Congrats Chris! I plan on playing 1 or 2 of the $160 DS's on stars before June rolls around. Hopefully I can get lucky and take one down.

9:37 AM  
Blogger Human Head said...

Awesome! Many congrats!

10:01 AM  
Blogger doubleas said...

Very nice. Hope to join you out there and make a last longer bet.

10:38 AM  
Anonymous Bovine_U said...

Congrats! Way to get the donkey of your back.

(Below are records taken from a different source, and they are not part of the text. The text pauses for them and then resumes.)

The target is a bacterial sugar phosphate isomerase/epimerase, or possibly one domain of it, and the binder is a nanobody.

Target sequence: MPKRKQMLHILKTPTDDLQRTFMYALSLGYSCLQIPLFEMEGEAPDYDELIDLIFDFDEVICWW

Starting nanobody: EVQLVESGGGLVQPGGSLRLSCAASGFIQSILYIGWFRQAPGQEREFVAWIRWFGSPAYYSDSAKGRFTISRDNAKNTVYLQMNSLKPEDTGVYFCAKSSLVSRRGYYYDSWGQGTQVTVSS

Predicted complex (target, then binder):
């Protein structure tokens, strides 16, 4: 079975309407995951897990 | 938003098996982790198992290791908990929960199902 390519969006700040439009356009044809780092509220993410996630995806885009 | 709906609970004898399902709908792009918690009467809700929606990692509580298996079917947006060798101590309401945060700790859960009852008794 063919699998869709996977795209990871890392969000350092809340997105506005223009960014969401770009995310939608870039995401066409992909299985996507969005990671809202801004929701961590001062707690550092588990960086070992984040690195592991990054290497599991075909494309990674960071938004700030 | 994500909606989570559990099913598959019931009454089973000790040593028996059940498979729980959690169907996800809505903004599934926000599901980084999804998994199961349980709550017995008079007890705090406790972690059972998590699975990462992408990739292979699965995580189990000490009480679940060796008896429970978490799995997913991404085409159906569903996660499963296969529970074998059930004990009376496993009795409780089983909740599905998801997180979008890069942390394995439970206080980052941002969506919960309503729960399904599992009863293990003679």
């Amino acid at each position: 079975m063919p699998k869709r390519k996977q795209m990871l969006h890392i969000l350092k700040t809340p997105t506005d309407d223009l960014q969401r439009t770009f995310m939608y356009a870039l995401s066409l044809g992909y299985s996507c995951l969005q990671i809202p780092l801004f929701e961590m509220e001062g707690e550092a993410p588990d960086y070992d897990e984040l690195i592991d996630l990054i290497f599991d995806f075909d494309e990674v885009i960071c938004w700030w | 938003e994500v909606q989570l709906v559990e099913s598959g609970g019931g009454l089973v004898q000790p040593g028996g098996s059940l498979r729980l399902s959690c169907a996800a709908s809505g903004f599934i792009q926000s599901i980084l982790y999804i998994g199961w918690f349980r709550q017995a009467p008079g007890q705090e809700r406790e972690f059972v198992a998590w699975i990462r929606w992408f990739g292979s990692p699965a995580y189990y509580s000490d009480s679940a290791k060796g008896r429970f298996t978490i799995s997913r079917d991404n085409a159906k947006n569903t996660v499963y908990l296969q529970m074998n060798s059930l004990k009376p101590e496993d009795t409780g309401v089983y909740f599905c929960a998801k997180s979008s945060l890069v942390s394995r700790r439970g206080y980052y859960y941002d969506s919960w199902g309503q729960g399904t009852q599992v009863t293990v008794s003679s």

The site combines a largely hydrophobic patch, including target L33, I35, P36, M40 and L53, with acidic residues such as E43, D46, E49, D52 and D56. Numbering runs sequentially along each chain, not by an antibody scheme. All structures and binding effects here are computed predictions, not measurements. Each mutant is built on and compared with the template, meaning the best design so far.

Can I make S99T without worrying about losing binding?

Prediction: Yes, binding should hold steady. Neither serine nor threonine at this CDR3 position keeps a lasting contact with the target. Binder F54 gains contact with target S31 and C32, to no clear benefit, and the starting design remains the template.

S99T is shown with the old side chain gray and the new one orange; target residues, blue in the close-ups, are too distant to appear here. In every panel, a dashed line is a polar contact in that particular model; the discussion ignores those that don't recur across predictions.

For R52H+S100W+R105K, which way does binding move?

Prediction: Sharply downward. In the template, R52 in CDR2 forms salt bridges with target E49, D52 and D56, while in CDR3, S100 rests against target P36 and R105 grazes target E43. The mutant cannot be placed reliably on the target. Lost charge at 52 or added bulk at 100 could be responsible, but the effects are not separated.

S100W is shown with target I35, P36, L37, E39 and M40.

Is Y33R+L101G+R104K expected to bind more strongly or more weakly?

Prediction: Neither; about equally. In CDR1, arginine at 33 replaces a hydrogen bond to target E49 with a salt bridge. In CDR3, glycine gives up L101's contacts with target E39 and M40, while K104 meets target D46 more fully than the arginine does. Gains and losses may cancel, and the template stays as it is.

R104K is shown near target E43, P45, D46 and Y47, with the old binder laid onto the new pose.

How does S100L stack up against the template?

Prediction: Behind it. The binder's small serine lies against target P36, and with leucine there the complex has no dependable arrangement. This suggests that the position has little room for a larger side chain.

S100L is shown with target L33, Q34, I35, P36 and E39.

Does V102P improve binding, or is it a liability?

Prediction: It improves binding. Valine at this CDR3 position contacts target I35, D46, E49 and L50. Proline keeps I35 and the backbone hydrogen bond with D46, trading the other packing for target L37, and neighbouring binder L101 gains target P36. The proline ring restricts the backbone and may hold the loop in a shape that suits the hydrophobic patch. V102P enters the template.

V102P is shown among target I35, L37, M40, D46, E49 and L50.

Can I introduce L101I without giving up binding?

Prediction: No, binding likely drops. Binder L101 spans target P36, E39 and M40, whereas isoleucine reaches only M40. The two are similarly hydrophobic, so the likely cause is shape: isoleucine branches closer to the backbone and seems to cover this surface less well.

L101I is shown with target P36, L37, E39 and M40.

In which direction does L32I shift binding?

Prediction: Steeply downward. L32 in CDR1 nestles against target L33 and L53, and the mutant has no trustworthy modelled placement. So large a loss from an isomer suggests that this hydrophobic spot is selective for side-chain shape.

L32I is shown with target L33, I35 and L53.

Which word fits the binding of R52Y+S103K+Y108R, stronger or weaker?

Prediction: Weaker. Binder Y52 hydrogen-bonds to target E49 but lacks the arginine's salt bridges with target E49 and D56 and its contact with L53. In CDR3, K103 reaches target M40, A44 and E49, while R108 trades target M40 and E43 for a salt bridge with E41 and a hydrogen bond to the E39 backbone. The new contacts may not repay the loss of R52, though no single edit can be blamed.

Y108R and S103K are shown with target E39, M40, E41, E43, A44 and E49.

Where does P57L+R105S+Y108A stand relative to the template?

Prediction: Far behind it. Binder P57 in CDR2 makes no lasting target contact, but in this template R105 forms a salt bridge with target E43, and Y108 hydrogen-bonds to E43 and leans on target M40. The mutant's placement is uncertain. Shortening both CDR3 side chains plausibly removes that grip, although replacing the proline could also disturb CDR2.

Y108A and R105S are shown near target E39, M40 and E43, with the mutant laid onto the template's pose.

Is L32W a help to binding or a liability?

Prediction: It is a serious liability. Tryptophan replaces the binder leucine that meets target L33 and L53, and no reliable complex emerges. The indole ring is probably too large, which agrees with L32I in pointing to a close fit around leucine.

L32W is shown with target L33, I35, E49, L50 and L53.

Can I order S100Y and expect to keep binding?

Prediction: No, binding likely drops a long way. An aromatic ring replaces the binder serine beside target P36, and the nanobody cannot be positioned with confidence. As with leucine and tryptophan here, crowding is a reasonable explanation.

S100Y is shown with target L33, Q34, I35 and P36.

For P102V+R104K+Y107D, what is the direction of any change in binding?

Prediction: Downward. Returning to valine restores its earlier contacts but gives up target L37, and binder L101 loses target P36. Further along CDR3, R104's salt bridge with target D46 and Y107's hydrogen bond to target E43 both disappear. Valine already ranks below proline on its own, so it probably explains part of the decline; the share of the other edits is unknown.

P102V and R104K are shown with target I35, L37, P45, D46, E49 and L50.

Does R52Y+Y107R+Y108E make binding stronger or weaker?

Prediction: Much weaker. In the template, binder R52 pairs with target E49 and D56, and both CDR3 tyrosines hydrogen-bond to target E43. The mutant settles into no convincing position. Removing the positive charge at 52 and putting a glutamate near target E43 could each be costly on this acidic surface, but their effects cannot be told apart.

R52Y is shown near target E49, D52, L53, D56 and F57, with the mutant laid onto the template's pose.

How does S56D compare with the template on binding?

"You have no idea how your life is gonna improve as a result of this. Food tastes better. The air seems fresher. You'll have more energy and self-confidence than you ever dreamed of."

11:49 AM  
Blogger Felicia :) said...

Congrats!

12:20 PM  
Anonymous Jaxia said...

/cheers
Congrats :)

12:32 PM  
Blogger Matt Matros said...

Congrats man!

You know I don't believe in feelings, but last night I just had a feeling.

Matt

12:58 PM  
Anonymous Anonymous said...

Took u long enough.

Shane

1:51 PM  
Blogger Jorgen said...

Congrats!

2:00 PM  
Blogger Shelly said...

Congratulations!

2:10 PM  
Anonymous Roswell said...

JAAA! JAAA! I think some celebrating like Matthais Anderson is in order.

4:42 PM  
Anonymous Ryan said...

I don't want to sound like a broken record, but congratulations as well. Looking forward to reading some entries from the Series.

A question I wanted to ask, do you only use PokerTracker for tracking your wins and losses or use something else as well? I use an index card at first, PokerTracker for hands and stuff, and PokerCharts to keep track of all the sessions I write down. PokerTracker is great but it doesn't keep track of sessions at unsupported sites (I play Crypto MTTs often). I'm starting to realize 2-tabling the 1/2 games that keeping track of my in/out times and money won this way may start getting to be a pain.

12:54 AM  
Blogger Chris Fargis said...

I use Pokertracker for analyzing hand performance, win rate, and a lot of opponent analysis, which I think is the best use for it.

For in/out times and money won, why not just write down the time you start and starting money in your account with and do the math at the end of your session?

1:08 AM  
Blogger Dr. Pauly said...

Congrats, dude. Hope you can give me an exclusive interview if you win. See you in Vegas.